* TASK ITEM:
With the pictures set aside, write out all of the data exactly as it stands.

* PROVIDED RECORDS:

>>>

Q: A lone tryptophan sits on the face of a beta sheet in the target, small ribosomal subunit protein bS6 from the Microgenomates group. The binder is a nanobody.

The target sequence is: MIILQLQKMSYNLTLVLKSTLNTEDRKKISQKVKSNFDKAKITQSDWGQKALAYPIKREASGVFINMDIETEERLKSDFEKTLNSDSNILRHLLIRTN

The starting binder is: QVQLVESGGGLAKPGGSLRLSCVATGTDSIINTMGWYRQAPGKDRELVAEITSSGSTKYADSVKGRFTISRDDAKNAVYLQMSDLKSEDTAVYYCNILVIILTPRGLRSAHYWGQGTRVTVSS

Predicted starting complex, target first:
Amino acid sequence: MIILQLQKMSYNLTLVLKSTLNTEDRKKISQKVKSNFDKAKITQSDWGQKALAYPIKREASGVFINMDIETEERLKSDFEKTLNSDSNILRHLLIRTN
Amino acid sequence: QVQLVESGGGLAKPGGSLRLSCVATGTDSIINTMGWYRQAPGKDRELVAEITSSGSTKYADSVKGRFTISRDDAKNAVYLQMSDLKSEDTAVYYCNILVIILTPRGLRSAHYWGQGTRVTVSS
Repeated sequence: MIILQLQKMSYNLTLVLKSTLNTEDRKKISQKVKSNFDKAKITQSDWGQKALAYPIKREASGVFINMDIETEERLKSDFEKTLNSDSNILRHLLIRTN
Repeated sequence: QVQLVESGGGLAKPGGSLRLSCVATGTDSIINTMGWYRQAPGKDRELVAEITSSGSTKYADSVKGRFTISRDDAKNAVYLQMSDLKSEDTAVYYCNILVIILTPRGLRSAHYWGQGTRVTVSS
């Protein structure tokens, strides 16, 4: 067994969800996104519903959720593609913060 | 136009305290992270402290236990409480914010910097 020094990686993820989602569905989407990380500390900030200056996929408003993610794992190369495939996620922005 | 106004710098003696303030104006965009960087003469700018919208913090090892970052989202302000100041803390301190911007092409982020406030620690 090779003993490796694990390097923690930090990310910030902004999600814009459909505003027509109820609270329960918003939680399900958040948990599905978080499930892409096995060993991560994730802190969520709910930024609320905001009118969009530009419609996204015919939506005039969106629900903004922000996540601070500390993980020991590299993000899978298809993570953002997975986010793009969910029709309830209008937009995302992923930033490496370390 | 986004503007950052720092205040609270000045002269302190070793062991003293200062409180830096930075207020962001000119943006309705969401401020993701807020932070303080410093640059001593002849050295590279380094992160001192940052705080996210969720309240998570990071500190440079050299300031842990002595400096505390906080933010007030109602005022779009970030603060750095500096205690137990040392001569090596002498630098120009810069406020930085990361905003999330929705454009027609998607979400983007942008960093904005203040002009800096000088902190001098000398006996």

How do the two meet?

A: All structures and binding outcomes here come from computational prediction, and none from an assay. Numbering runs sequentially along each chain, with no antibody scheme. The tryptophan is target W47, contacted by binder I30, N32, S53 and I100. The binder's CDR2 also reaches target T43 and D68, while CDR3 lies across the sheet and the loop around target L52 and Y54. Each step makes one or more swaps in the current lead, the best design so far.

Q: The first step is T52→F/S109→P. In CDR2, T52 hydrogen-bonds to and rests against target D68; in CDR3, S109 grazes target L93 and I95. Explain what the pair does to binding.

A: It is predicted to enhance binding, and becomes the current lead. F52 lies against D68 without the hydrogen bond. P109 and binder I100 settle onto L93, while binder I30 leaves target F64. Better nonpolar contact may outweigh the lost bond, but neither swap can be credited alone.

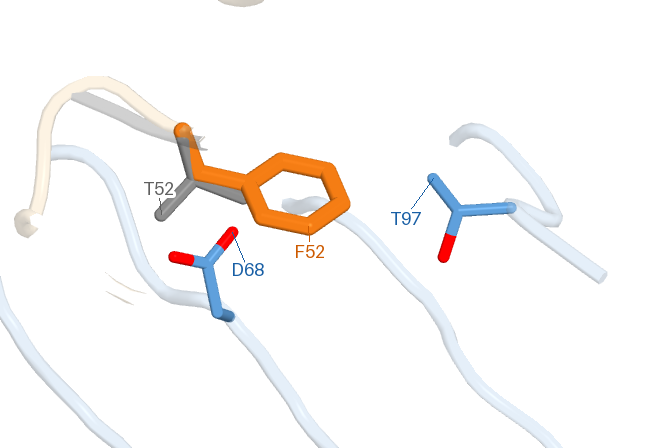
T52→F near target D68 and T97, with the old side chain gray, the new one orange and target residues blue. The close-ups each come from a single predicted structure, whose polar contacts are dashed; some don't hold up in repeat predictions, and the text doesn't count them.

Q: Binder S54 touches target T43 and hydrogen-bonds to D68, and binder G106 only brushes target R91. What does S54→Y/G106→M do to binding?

<<<

* YOUR SOLUTION:
Q: A lone tryptophan sits on the face of a beta sheet in the target, small ribosomal subunit protein bS6 from the Microgenomates group. The binder is a nanobody.

The target sequence is: MIILQLQKMSYNLTLVLKSTLNTEDRKKISQKVKSNFDKAKITQSDWGQKALAYPIKREASGVFINMDIETEERLKSDFEKTLNSDSNILRHLLIRTN

The starting binder is: QVQLVESGGGLAKPGGSLRLSCVATGTDSIINTMGWYRQAPGKDRELVAEITSSGSTKYADSVKGRFTISRDDAKNAVYLQMSDLKSEDTAVYYCNILVIILTPRGLRSAHYWGQGTRVTVSS

Predicted starting complex, target first:
Amino acid sequence: MIILQLQKMSYNLTLVLKSTLNTEDRKKISQKVKSNFDKAKITQSDWGQKALAYPIKREASGVFINMDIETEERLKSDFEKTLNSDSNILRHLLIRTN
Amino acid sequence: QVQLVESGGGLAKPGGSLRLSCVATGTDSIINTMGWYRQAPGKDRELVAEITSSGSTKYADSVKGRFTISRDDAKNAVYLQMSDLKSEDTAVYYCNILVIILTPRGLRSAHYWGQGTRVTVSS
Repeated sequence: MIILQLQKMSYNLTLVLKSTLNTEDRKKISQKVKSNFDKAKITQSDWGQKALAYPIKREASGVFINMDIETEERLKSDFEKTLNSDSNILRHLLIRTN
Repeated sequence: QVQLVESGGGLAKPGGSLRLSCVATGTDSIINTMGWYRQAPGKDRELVAEITSSGSTKYADSVKGRFTISRDDAKNAVYLQMSDLKSEDTAVYYCNILVIILTPRGLRSAHYWGQGTRVTVSS
């Protein structure tokens, strides 16, 4: 067994969800996104519903959720593609913060 | 136009305290992270402290236990409480914010910097 020094990686993820989602569905989407990380500390900030200056996929408003993610794992190369495939996620922005 | 106004710098003696303030104006965009960087003469700018919208913090090892970052989202302000100041803390301190911007092409982020406030620690 090779003993490796694990390097923690930090990310910030902004999600814009459909505003027509109820609270329960918003939680399900958040948990599905978080499930892409096995060993991560994730802190969520709910930024609320905001009118969009530009419609996204015919939506005039969106629900903004922000996540601070500390993980020991590299993000899978298809993570953002997975986010793009969910029709309830209008937009995302992923930033490496370390 | 986004503007950052720092205040609270000045002269302190070793062991003293200062409180830096930075207020962001000119943006309705969401401020993701807020932070303080410093640059001593002849050295590279380094992160001192940052705080996210969720309240998570990071500190440079050299300031842990002595400096505390906080933010007030109602005022779009970030603060750095500096205690137990040392001569090596002498630098120009810069406020930085990361905003999330929705454009027609998607979400983007942008960093904005203040002009800096000088902190001098000398006996």

How do the two meet?

A: All structures and binding outcomes here come from computational prediction, and none from an assay. Numbering runs sequentially along each chain, with no antibody scheme. The tryptophan is target W47, contacted by binder I30, N32, S53 and I100. The binder's CDR2 also reaches target T43 and D68, while CDR3 lies across the sheet and the loop around target L52 and Y54. Each step makes one or more swaps in the current lead, the best design so far.

Q: The first step is T52→F/S109→P. In CDR2, T52 hydrogen-bonds to and rests against target D68; in CDR3, S109 grazes target L93 and I95. Explain what the pair does to binding.

A: It is predicted to enhance binding, and becomes the current lead. F52 lies against D68 without the hydrogen bond. P109 and binder I100 settle onto L93, while binder I30 leaves target F64. Better nonpolar contact may outweigh the lost bond, but neither swap can be credited alone.

T52→F near target D68 and T97, with the old side chain gray, the new one orange and target residues blue. The close-ups each come from a single predicted structure, whose polar contacts are dashed; some don't hold up in repeat predictions, and the text doesn't count them.

Q: Binder S54 touches target T43 and hydrogen-bonds to D68, and binder G106 only brushes target R91. What does S54→Y/G106→M do to binding?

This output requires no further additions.